Прогноз, сделанный старшим сержантом, был достаточно точным. Когда мы подошли к калитке, подвешенной на самодельных, вырезанных из сыромятного ремня петлях, у тына уже толпилась кучка оживленно «балакающих» соседок. Ни дождь, ни холодный ветер не помешали им терпеливо дожидаться на перекрестке внука всем известной кумы, а взгляды их были настолько красноречивы, что, проходя сквозь их строй, Володя непроизвольно поежился.

Ульяна Андреевна встретила нас на пороге. В руках у сухонькой, маленькой старушки была большая, тяжелая кочерга, взятая как ружье, наизготовку.

— А ну, геть витсиля! Ишь, паскудник! Явился, тай шалашовку с собой волоче. Гоните его, люди добрые! — И Ульяна Андреевна, вскинув кочережку, пошла врукопашную.

При всей комичности ситуации мне с Зарей было в ту минуту не до смеха. Как унять разбушевавшуюся бабку? А тут еще соседки, собравшиеся за плетнем, вот-вот кинутся ей на подмогу.

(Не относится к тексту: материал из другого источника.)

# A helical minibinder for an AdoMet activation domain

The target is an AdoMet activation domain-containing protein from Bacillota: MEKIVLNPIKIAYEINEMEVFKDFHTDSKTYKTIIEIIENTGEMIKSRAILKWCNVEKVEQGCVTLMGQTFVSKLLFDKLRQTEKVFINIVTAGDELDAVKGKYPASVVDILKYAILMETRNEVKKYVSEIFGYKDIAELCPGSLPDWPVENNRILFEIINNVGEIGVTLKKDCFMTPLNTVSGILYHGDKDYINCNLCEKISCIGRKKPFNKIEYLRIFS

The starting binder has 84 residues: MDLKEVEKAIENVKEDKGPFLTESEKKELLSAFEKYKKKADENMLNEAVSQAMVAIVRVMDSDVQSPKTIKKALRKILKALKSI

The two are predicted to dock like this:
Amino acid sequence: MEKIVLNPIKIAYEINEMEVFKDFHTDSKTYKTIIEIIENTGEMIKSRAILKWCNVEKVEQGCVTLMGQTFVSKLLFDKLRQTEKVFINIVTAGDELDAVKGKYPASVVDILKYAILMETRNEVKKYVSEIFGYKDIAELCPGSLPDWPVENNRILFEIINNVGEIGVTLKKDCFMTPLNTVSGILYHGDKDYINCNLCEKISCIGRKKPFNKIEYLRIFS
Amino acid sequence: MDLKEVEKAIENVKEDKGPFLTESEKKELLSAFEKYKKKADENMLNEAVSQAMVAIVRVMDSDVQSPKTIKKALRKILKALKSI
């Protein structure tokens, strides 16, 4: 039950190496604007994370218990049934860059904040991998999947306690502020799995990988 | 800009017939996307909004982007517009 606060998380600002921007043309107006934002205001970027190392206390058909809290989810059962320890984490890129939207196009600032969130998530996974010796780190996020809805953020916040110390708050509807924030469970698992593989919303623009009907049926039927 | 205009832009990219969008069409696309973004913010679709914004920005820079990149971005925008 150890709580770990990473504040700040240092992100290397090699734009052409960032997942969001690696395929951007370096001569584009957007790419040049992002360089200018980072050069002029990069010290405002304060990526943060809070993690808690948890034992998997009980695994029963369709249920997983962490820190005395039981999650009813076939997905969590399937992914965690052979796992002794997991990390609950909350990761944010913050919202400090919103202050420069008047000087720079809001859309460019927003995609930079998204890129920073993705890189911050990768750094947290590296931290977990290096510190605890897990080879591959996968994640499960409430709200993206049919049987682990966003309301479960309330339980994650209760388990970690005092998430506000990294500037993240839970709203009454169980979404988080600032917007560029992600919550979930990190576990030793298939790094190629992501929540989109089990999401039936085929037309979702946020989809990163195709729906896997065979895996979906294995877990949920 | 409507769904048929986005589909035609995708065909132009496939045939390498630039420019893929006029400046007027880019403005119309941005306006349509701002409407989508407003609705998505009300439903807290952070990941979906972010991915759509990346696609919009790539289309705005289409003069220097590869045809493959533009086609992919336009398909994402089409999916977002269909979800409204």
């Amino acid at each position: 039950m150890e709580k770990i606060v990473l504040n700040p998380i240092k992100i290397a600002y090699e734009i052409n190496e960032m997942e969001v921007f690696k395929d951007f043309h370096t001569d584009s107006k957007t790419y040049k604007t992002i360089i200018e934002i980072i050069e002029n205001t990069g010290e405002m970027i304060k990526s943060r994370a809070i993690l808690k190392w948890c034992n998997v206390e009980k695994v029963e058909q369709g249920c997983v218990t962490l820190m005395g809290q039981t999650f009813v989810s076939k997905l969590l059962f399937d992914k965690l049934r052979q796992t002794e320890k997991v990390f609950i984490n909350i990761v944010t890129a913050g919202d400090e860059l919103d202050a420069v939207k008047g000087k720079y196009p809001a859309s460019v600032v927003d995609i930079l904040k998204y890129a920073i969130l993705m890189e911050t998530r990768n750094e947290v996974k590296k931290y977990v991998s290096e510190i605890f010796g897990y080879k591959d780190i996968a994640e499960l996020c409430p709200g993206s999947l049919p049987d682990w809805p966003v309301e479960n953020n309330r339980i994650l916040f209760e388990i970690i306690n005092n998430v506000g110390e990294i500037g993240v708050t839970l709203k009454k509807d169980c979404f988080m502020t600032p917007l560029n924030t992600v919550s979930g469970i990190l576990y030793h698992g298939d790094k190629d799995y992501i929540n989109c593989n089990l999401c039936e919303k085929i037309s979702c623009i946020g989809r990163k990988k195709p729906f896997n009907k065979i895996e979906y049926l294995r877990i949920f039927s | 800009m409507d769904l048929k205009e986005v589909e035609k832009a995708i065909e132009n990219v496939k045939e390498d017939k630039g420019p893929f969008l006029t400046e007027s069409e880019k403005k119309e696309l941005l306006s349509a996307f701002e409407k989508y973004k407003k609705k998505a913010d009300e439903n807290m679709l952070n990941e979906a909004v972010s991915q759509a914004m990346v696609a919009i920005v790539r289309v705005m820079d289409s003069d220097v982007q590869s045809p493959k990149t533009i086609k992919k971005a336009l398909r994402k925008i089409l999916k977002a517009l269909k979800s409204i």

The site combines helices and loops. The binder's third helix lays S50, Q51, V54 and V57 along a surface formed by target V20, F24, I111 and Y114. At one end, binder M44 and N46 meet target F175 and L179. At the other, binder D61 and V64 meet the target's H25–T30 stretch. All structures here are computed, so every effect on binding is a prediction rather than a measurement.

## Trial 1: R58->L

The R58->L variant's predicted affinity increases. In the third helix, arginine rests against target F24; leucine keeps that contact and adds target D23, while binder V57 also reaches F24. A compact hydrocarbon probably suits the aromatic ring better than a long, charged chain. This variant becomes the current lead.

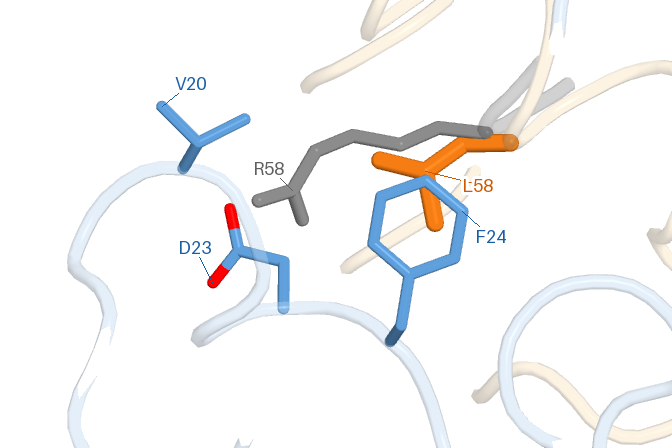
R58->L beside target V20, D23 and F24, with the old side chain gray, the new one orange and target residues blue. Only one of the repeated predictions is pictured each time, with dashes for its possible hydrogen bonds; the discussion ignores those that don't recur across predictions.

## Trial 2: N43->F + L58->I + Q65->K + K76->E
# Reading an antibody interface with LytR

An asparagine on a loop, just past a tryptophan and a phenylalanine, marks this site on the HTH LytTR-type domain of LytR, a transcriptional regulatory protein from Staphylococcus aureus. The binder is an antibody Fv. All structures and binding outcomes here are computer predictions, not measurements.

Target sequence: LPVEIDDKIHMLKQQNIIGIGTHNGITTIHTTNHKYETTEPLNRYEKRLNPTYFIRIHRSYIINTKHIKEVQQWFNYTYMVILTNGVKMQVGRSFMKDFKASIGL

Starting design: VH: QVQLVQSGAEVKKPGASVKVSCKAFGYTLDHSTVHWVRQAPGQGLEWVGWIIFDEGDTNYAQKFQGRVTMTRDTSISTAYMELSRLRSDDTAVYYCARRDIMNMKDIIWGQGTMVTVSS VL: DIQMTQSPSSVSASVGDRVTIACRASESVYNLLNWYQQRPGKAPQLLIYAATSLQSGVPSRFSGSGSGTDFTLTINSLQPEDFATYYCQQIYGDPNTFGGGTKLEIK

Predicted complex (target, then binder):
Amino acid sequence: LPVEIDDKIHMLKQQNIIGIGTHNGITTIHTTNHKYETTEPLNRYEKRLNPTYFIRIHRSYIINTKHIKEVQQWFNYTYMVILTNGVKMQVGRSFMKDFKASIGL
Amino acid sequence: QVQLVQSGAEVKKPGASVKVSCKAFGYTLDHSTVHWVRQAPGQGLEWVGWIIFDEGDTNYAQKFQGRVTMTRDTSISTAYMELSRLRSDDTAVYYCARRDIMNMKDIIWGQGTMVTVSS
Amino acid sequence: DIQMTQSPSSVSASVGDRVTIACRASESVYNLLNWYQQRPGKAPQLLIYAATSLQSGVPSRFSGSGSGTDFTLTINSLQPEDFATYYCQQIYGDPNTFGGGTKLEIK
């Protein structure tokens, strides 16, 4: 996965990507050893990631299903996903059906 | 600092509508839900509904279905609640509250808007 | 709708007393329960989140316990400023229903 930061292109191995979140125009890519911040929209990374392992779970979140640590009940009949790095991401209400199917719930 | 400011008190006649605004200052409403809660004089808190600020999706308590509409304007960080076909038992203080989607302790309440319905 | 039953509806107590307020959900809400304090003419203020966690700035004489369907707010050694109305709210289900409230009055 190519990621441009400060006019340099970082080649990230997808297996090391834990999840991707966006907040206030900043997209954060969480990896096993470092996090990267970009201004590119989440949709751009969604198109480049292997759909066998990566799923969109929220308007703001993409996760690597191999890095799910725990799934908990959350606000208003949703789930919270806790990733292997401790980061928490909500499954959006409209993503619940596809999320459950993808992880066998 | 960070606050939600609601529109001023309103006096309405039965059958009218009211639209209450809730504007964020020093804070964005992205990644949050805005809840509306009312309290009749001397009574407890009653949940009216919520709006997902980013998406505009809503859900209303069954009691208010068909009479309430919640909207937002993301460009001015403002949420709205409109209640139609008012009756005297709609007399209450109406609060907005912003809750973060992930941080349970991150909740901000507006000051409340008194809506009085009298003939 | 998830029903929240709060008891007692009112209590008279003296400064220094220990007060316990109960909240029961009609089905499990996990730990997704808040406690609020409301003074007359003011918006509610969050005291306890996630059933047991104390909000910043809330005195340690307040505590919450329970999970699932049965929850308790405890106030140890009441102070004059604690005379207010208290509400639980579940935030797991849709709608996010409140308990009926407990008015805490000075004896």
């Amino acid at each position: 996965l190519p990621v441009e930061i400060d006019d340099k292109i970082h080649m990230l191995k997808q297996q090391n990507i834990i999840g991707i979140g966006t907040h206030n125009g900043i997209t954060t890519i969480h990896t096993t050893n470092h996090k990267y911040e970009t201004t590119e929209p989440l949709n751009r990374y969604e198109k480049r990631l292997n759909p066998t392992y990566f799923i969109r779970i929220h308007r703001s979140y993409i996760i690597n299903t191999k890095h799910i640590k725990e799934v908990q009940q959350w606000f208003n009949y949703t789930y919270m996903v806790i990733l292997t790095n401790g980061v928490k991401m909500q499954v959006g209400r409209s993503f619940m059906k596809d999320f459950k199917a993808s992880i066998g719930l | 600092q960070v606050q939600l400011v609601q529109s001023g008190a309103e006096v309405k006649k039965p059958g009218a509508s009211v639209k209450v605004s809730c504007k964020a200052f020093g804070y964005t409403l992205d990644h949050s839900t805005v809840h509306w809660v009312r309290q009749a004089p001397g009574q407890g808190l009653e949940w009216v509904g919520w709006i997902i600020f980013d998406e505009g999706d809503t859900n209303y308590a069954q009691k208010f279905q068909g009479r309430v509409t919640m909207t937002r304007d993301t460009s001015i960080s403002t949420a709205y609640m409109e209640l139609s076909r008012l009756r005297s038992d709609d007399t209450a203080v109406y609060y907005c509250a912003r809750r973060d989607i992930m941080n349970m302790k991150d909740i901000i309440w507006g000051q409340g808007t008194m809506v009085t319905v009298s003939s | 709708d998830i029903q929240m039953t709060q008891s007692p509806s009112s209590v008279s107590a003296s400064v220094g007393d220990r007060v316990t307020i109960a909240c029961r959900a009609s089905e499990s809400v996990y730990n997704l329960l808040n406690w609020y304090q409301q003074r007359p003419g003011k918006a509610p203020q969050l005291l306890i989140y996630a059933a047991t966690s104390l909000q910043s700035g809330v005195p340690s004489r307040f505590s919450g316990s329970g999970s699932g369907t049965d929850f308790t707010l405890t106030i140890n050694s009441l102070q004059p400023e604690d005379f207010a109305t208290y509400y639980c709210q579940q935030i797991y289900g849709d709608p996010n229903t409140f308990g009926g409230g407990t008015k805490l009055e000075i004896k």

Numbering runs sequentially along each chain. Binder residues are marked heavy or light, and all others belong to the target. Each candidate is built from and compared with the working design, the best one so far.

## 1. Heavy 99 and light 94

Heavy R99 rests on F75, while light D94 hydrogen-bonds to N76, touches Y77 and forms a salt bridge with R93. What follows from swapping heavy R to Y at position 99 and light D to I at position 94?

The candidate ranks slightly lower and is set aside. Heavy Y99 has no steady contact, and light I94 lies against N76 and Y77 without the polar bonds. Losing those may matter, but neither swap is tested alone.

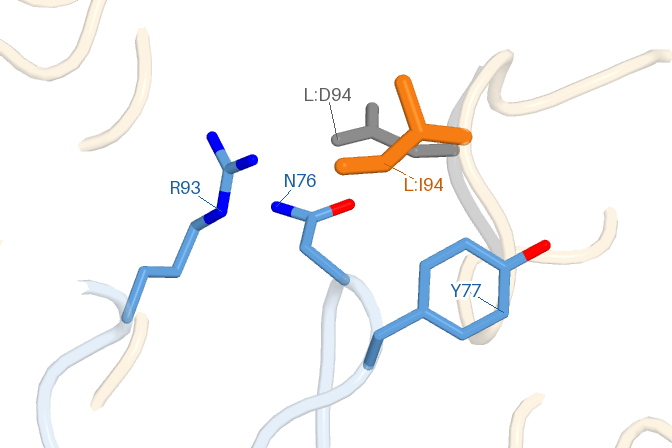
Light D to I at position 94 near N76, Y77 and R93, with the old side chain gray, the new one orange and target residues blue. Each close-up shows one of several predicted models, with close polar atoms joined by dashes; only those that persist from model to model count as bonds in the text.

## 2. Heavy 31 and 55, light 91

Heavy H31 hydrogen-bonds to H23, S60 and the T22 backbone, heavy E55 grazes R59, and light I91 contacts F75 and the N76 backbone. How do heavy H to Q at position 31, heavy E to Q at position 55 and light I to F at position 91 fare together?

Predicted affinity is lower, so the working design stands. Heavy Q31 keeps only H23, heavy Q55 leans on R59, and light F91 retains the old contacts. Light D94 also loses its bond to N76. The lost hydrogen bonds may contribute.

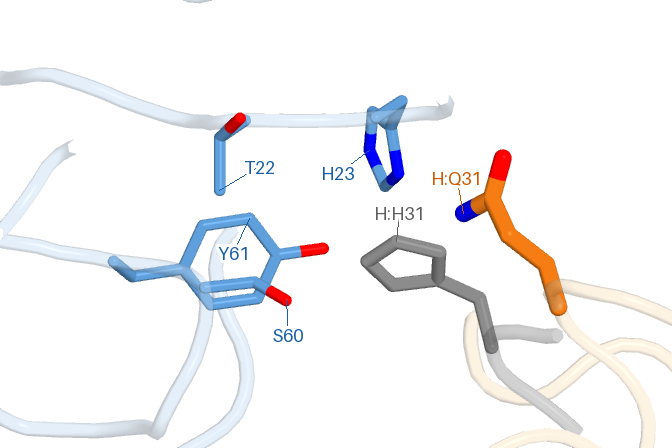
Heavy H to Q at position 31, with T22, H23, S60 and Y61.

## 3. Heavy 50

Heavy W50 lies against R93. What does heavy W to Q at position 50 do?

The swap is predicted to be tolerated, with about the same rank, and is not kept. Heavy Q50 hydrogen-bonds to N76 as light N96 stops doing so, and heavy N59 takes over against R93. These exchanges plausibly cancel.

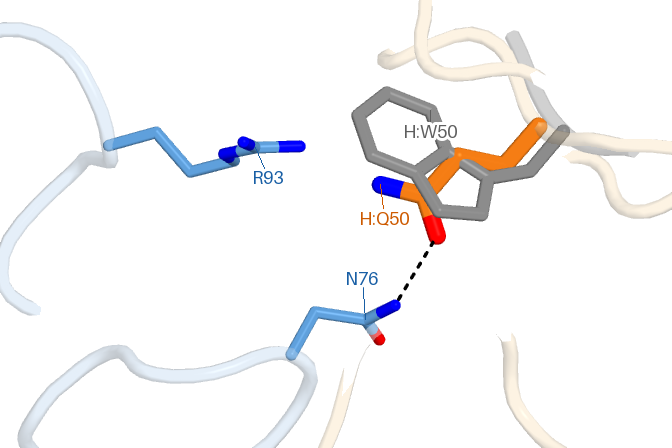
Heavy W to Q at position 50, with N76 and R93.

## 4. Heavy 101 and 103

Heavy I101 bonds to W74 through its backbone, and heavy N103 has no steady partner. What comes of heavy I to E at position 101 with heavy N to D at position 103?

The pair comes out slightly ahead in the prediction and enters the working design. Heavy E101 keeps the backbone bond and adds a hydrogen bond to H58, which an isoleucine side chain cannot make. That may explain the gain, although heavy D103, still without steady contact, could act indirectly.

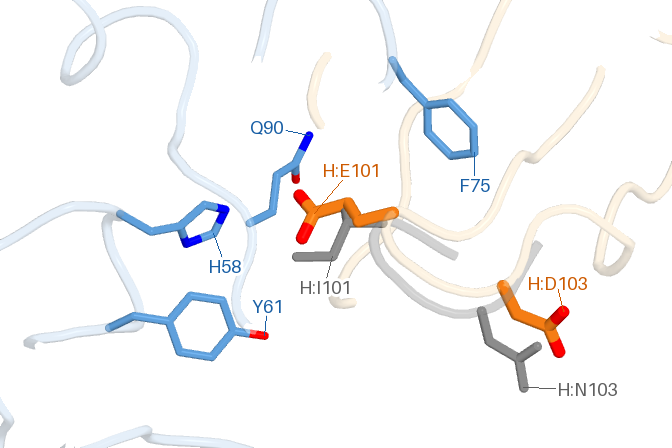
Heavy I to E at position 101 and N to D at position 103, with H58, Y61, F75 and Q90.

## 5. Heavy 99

Нет, я не думаю, чтобы все женское население хутора отличалось такой уж безудержной храбростью и было готово встретить с оружием, пусть даже «печным», любого представителя оккупантов. Будь на месте Зари другой «гитлеровский» солдат или, допустим, русский, но незнакомый полицай, реакция, наверное, была бы куда менее воинственной.

Но если любой другой человек в чужой форме был бы для улицы таинственным, непонятным и поэтому по-настоящему опасным, то в «Вовке Зареныше», которого большинство женщин знало еще в детстве, никто не мог признать «полноценного» фашиста. Это был хоть и вызывавший общее возмущение предатель, но в то, же время в какой-то степени свой и оттого не такой уж страшный.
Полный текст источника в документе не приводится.